◆ Stored data
|---|

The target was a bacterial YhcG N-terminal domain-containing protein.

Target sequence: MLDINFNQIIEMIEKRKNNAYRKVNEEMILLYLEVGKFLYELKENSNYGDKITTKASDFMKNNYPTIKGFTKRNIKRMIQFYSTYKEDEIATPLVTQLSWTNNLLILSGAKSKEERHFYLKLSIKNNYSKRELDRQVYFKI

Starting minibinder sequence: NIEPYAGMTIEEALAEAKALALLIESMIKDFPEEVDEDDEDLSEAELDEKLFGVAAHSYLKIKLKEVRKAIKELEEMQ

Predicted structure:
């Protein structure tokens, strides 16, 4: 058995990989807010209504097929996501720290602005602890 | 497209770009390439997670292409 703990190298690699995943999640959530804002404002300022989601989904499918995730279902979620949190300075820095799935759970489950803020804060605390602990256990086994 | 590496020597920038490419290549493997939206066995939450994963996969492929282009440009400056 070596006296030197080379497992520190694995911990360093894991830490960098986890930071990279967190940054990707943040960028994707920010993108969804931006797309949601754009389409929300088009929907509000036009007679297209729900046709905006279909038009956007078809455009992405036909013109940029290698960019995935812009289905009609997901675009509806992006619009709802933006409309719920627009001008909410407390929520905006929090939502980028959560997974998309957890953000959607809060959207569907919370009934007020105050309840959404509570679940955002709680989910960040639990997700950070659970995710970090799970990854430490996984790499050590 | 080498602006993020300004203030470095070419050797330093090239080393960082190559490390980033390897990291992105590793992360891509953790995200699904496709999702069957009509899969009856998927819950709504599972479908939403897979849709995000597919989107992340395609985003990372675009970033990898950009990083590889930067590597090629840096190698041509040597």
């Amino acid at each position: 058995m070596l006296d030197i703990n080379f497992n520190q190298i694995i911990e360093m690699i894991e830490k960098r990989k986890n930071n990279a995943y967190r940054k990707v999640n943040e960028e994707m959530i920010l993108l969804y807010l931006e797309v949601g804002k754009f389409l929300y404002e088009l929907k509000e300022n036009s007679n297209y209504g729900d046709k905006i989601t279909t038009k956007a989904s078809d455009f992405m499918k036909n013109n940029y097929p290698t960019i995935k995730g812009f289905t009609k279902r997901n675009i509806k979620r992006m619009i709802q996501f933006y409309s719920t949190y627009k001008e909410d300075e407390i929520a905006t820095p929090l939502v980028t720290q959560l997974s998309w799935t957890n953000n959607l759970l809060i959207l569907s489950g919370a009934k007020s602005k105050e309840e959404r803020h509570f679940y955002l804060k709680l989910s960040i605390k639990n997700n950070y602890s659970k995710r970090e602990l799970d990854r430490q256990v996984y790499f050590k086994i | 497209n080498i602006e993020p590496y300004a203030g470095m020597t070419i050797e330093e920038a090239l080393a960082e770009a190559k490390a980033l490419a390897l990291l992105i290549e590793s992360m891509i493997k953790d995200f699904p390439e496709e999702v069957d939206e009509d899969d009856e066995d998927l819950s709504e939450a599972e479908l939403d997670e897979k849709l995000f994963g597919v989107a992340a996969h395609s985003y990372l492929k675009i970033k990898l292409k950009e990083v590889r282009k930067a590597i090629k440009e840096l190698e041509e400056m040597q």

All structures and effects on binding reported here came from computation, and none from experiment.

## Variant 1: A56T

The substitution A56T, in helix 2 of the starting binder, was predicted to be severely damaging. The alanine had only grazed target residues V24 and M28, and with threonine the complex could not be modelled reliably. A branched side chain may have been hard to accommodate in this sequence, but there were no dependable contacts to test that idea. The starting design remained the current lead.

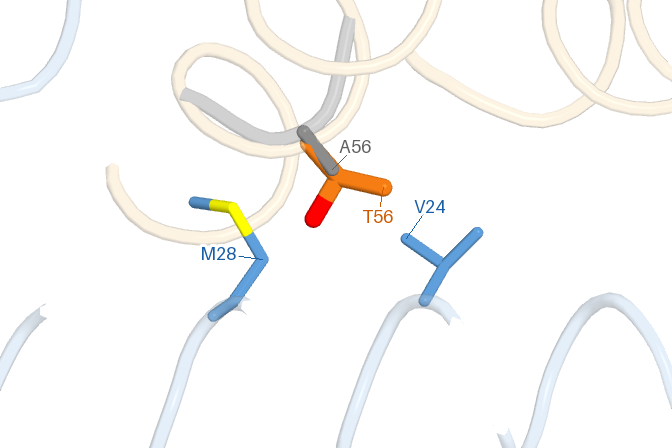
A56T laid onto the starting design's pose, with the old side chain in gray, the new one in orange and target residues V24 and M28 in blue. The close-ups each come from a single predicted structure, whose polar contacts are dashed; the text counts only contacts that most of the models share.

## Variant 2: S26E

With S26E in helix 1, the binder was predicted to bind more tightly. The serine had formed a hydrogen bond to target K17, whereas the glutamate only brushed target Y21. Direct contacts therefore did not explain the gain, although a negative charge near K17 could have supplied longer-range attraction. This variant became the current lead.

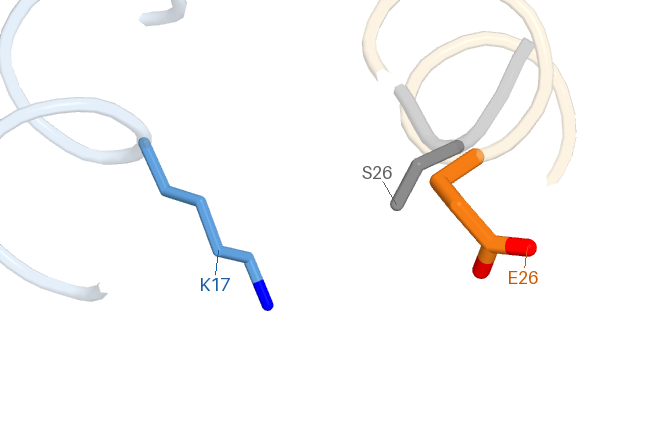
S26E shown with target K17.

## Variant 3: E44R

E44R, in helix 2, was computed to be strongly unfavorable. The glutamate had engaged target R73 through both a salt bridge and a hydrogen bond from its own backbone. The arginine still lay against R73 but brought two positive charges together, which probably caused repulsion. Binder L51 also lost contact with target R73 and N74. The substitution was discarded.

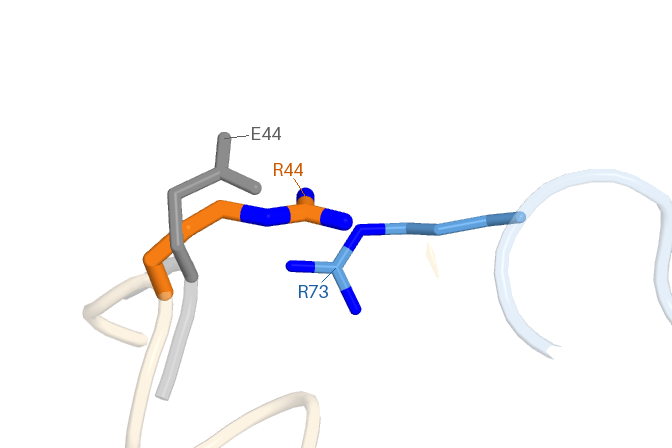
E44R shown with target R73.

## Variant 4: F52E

|---|

◆ Your goal
Above are some records. Output exactly the lines from the one that contains "With S26E in" to the one that contains "## Variant 3: E44R", keeping both, and omit the pictures.

◆ Result of the exercise
With S26E in helix 1, the binder was predicted to bind more tightly. The serine had formed a hydrogen bond to target K17, whereas the glutamate only brushed target Y21. Direct contacts therefore did not explain the gain, although a negative charge near K17 could have supplied longer-range attraction. This variant became the current lead.

S26E shown with target K17.

## Variant 3: E44R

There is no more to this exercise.